A window of opportunity is closing.

I really didn’t expect to write about this again, but… This still needs to be talked about. And for various reasons, this may be my last chance to write about it before our window of opportunity closes.

The U.S. Food and Drug Administration is in the process of drafting guidance for manufacturers of blood glucose meters. The guidance will be for future production of both over-the-counter meters (the ones we, as individuals, use), and the ones used in a clinical, point-of-care (i.e., hospital) setting.

As of right now, the FDA has opened up these draft guidance documents for public comment.

In other words, they want our input, and they’re even welcoming it.

But they will only accept our input until April 7. So please… Right now… Do something for me:

Go now to this one page, follow the instructions, take two or three minutes, and add your voice to something that will be extremely meaningful to me for years to come.
 
 
As I publish this post, only 167 comments have been posted on the OTC guidance.

As I publish this post, only 101 comments have been posted on the point-of-care guidance.

Every man, woman, and child in America with an internet connection should be commenting on this guidance.
 
 
Are you living with diabetes? Is someone you care about living with diabetes? Do you work with someone living with diabetes? Do you drive on a roadway with someone living with diabetes? Do you interact ever with someone living with diabetes? Are you starting to understand why this is important and critical and time-sensitive?
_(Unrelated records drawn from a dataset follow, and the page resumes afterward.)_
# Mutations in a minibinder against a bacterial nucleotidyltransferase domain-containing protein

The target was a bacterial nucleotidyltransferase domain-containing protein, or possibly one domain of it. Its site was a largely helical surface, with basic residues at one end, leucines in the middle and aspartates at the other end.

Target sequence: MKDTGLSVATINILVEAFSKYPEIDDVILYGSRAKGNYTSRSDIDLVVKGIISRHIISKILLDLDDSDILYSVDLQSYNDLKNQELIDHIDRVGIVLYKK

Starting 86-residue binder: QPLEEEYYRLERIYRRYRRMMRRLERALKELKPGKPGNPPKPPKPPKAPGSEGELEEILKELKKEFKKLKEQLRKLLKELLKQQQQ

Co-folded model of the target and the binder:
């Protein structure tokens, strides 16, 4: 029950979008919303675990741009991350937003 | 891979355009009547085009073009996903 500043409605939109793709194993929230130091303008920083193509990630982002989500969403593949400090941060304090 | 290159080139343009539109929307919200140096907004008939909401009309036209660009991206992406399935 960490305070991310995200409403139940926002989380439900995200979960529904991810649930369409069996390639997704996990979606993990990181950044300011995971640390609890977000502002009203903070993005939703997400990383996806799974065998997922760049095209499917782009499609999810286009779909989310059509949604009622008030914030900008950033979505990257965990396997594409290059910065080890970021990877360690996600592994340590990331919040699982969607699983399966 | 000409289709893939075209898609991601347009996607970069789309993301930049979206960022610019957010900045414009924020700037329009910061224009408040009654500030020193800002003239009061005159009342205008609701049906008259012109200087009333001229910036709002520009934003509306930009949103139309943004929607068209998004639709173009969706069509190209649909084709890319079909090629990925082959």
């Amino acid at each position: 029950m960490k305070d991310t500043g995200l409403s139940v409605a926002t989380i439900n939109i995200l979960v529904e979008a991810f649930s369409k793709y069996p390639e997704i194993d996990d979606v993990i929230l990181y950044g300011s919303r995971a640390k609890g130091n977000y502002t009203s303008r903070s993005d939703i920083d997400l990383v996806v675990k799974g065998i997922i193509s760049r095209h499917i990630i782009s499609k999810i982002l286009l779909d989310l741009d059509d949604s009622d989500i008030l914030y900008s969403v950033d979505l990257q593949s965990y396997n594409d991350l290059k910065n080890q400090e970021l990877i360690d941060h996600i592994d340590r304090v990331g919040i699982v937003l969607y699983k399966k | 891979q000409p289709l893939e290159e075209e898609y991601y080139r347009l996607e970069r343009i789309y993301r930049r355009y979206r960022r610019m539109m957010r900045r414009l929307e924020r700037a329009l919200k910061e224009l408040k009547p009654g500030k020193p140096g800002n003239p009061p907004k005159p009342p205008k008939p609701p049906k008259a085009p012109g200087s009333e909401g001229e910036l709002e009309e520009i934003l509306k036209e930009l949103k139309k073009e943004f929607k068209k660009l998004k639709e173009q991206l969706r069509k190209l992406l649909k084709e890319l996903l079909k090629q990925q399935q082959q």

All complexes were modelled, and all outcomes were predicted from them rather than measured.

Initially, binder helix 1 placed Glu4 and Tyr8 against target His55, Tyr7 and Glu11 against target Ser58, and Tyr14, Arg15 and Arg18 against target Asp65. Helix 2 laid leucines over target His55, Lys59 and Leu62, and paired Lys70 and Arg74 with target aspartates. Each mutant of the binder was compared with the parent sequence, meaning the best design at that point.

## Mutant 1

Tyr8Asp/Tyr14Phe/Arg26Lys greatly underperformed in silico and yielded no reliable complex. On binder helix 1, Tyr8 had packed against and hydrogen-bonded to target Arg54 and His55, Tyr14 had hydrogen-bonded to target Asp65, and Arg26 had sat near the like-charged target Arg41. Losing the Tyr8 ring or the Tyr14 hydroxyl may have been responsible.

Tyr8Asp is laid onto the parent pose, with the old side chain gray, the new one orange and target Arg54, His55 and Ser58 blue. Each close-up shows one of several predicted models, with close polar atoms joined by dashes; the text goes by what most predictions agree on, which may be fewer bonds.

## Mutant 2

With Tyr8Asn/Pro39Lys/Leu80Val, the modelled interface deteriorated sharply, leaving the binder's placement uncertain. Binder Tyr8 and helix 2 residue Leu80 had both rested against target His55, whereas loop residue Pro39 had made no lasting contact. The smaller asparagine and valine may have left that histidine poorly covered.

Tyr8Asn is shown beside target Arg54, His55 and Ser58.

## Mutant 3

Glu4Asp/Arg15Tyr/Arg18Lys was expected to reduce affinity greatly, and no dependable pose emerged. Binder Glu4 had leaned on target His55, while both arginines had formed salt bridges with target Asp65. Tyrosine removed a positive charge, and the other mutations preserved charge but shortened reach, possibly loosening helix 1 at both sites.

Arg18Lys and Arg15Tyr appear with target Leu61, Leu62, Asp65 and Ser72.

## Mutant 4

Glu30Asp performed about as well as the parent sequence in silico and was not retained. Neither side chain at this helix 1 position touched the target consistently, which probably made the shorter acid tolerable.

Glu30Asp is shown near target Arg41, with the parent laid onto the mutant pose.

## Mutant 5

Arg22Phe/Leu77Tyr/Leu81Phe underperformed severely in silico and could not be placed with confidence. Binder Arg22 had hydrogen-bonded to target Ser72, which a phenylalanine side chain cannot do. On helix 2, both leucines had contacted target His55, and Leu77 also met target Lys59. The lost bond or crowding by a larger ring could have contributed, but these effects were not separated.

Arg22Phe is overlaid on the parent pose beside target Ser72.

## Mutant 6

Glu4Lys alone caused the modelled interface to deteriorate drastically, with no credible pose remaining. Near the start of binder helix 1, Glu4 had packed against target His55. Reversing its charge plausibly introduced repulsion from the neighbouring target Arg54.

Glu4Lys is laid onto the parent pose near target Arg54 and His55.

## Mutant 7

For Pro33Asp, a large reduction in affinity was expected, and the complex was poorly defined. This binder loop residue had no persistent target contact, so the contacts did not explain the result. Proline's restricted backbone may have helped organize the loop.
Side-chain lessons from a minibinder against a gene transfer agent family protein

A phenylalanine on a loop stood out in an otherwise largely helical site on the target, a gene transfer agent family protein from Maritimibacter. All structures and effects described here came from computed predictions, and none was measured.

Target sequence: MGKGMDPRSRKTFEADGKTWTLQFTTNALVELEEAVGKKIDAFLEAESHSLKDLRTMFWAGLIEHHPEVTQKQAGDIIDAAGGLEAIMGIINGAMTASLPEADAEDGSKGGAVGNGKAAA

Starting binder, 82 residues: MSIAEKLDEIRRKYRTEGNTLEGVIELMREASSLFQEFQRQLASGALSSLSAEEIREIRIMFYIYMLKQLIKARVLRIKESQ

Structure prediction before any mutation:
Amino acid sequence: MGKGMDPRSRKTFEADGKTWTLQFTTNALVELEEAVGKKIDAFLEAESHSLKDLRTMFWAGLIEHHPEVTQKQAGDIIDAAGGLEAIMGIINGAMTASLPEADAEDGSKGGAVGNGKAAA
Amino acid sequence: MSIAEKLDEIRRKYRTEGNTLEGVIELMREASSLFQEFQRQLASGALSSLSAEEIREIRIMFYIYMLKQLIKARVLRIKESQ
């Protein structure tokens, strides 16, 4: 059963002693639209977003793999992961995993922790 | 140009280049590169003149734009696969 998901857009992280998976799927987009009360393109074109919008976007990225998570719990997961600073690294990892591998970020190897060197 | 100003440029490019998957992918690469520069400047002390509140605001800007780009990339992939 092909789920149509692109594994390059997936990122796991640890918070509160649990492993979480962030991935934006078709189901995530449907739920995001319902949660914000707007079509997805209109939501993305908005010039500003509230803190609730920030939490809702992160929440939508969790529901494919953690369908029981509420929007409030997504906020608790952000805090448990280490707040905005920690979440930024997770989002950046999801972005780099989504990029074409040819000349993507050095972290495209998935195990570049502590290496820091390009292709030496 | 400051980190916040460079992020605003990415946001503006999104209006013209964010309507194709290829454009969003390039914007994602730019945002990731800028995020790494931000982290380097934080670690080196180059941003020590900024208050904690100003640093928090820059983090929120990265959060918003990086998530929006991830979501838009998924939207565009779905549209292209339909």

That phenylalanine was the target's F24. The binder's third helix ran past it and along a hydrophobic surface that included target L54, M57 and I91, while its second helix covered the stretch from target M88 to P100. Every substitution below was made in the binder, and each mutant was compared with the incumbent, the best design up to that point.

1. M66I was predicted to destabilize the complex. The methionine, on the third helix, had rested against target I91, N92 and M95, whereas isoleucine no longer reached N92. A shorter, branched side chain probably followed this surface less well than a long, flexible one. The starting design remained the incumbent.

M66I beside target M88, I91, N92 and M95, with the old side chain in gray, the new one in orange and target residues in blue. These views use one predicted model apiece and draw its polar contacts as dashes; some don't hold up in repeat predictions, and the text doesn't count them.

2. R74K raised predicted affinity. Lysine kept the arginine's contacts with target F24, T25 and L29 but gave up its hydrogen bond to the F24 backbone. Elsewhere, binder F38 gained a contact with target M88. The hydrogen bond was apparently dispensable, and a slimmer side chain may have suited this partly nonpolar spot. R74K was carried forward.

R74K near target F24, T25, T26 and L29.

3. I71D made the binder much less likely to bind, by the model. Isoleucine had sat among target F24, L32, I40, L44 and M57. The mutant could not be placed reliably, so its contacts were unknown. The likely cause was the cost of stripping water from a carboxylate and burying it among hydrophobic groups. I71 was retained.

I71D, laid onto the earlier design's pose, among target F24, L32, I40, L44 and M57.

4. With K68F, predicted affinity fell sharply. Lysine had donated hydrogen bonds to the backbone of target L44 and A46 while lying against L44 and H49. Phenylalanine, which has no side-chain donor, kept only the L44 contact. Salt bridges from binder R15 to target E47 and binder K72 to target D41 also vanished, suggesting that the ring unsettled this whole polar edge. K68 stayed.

Maybe you don’t care about making meters more accurate. Or maybe you do.

If you’re living with diabetes, improving meter accuracy is important to you, and you know it, and you can do something about it.

If someone you care about is living with diabetes (and someone you care about is), improving meter accuracy is important to you, and you know it, and you can do something about it.

If you aren’t affected by diabetes at all, improving meter accuracy is important to you, and you know it, and you can do something about it.

Do something about it.

Go now to this one page, follow the instructions, take two or three minutes, and add your voice to something that will be extremely meaningful to everyone for years to come.

Future lives hang in the balance of blood glucose meter accuracy, and you can help win the day.

Thanks again to Christel Marchand Aprigliano and Bennet Dunlap for opening my eyes on this issue and leading the charge up the Hill of Guidance.
 
 
I now return you to your regularly scheduled day.